-- Given data follows --

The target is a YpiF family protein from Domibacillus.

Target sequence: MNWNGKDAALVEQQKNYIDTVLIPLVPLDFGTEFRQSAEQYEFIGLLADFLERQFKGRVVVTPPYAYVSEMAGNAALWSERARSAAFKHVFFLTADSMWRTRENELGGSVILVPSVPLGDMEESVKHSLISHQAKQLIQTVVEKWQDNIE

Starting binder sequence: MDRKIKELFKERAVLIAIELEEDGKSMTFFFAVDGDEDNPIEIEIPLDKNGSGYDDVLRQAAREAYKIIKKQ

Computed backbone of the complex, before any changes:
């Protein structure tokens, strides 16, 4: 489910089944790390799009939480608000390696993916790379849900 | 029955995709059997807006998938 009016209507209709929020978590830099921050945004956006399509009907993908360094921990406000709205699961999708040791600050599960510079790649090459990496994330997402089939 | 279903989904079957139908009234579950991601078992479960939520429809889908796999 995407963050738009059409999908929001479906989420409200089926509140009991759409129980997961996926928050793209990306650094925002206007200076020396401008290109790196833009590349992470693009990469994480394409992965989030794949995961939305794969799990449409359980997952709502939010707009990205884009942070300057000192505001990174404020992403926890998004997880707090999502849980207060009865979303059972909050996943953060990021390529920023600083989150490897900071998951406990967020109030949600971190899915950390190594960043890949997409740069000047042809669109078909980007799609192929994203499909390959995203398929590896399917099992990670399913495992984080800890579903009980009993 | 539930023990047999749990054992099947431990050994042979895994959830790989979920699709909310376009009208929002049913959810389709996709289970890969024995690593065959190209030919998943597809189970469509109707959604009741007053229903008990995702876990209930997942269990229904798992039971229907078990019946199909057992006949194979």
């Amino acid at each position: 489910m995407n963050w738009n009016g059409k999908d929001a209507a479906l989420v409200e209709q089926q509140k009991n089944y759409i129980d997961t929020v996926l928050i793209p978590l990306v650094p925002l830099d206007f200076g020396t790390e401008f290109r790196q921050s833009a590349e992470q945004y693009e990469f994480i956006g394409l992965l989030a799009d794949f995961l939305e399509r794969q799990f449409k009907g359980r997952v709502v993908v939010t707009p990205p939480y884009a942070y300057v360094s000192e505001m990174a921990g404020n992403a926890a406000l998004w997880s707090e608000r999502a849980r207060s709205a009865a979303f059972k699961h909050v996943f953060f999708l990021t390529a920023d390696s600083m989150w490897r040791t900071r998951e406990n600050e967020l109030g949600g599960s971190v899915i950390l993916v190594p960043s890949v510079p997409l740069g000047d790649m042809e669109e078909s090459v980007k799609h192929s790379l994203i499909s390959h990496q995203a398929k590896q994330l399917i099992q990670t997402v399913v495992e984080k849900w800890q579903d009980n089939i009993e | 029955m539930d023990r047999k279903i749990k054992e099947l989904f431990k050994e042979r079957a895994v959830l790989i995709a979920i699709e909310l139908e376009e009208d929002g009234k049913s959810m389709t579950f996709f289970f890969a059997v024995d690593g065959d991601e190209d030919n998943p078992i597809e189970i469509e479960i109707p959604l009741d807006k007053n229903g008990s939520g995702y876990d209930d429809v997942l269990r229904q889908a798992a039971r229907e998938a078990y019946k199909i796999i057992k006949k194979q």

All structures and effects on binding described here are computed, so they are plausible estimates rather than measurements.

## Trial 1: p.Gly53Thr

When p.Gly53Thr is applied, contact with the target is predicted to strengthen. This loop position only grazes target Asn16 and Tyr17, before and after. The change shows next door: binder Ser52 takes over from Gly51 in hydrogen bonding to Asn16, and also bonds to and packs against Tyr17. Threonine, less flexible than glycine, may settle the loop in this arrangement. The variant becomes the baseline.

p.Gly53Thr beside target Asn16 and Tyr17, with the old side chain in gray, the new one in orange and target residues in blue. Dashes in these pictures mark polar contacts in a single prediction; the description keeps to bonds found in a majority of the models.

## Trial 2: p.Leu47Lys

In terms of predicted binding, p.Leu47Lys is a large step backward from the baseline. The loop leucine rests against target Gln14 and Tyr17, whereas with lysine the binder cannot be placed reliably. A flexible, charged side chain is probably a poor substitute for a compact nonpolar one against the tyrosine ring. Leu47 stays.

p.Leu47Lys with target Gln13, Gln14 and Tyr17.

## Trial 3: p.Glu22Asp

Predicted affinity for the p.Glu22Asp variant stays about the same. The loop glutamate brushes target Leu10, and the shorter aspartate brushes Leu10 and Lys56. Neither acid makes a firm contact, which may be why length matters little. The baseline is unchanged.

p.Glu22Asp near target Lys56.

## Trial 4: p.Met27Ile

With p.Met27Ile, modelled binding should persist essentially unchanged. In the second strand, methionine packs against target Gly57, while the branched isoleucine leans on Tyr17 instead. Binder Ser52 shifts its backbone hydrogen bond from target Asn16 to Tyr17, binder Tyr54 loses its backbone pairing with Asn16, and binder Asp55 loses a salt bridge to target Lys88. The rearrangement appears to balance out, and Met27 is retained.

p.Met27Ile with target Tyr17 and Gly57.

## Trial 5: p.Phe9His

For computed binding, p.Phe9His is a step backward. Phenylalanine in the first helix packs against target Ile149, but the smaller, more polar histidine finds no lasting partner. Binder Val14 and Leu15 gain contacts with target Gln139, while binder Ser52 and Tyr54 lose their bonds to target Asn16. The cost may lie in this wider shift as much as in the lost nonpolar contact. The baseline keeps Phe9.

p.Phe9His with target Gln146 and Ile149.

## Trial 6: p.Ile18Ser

-- Given data concluded --

• **Exercise**:
Set down only the lines from the line with "p.Phe9His with target Gln146 and Ile149." through the last line of the data above, keeping both the first and the last.

• **Response box**:
p.Phe9His with target Gln146 and Ile149.

## Trial 6: p.Ile18Ser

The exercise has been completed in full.